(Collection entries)
━━━━━━━━

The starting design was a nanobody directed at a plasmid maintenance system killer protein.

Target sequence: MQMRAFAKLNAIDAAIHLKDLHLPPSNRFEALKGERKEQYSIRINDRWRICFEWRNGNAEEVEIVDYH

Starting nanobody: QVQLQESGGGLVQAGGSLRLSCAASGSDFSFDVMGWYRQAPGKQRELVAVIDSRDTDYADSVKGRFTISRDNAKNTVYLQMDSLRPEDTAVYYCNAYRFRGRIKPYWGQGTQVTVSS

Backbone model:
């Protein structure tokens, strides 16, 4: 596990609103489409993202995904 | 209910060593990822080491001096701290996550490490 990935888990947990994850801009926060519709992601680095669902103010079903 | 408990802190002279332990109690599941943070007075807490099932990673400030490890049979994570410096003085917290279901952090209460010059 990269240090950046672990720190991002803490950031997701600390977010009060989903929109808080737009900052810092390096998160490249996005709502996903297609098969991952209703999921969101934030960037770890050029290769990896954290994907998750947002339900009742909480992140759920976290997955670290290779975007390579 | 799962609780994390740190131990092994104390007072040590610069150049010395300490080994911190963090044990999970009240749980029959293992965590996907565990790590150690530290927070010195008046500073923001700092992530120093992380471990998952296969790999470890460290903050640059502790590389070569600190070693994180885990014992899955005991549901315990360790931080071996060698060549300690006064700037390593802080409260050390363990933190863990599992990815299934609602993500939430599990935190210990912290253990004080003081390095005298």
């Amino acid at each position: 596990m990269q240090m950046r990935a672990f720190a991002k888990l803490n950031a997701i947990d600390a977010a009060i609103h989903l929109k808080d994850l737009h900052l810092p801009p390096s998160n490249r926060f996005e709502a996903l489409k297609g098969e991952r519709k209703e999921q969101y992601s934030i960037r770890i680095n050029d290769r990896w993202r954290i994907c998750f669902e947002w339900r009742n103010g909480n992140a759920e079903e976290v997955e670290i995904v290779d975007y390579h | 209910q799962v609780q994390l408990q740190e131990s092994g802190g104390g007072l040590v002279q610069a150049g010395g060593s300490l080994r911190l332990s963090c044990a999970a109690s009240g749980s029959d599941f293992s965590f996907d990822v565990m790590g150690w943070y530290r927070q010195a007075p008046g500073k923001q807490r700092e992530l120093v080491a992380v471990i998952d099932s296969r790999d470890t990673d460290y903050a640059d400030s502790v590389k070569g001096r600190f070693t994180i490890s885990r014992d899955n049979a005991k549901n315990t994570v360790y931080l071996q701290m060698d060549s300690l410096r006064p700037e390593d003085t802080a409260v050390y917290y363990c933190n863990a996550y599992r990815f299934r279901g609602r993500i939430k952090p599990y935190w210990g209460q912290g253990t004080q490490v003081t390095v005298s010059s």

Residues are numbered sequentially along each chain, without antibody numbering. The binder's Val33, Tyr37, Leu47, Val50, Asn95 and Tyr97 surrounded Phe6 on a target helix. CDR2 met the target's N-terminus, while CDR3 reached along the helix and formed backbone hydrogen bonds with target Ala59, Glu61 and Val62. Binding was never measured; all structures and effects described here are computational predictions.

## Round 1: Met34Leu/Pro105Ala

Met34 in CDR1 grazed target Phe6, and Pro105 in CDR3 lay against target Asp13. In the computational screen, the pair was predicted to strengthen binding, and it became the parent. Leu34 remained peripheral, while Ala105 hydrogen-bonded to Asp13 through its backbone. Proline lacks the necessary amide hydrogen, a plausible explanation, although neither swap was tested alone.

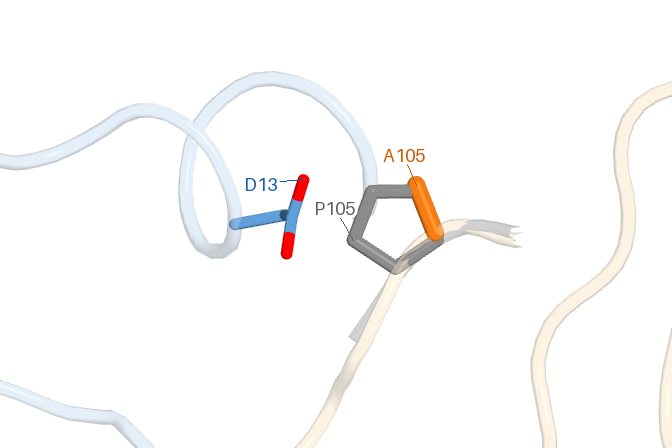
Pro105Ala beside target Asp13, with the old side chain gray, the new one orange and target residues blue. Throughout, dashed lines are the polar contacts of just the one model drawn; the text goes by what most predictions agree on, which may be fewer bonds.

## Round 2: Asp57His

━━━━━━━━

◆ **HOW TO COMPLETE THIS TASK**: Start at the first line of the data above. Stop after the line containing "structure tokens, strides", reproducing each line exactly and adding nothing.

◆ **ANSWER TO THIS PROBLEM**:
The starting design was a nanobody directed at a plasmid maintenance system killer protein.

Target sequence: MQMRAFAKLNAIDAAIHLKDLHLPPSNRFEALKGERKEQYSIRINDRWRICFEWRNGNAEEVEIVDYH

Starting nanobody: QVQLQESGGGLVQAGGSLRLSCAASGSDFSFDVMGWYRQAPGKQRELVAVIDSRDTDYADSVKGRFTISRDNAKNTVYLQMDSLRPEDTAVYYCNAYRFRGRIKPYWGQGTQVTVSS

Backbone model:
């Protein structure tokens, strides 16, 4: 596990609103489409993202995904 | 209910060593990822080491001096701290996550490490 990935888990947990994850801009926060519709992601680095669902103010079903 | 408990802190002279332990109690599941943070007075807490099932990673400030490890049979994570410096003085917290279901952090209460010059 990269240090950046672990720190991002803490950031997701600390977010009060989903929109808080737009900052810092390096998160490249996005709502996903297609098969991952209703999921969101934030960037770890050029290769990896954290994907998750947002339900009742909480992140759920976290997955670290290779975007390579 | 799962609780994390740190131990092994104390007072040590610069150049010395300490080994911190963090044990999970009240749980029959293992965590996907565990790590150690530290927070010195008046500073923001700092992530120093992380471990998952296969790999470890460290903050640059502790590389070569600190070693994180885990014992899955005991549901315990360790931080071996060698060549300690006064700037390593802080409260050390363990933190863990599992990815299934609602993500939430599990935190210990912290253990004080003081390095005298």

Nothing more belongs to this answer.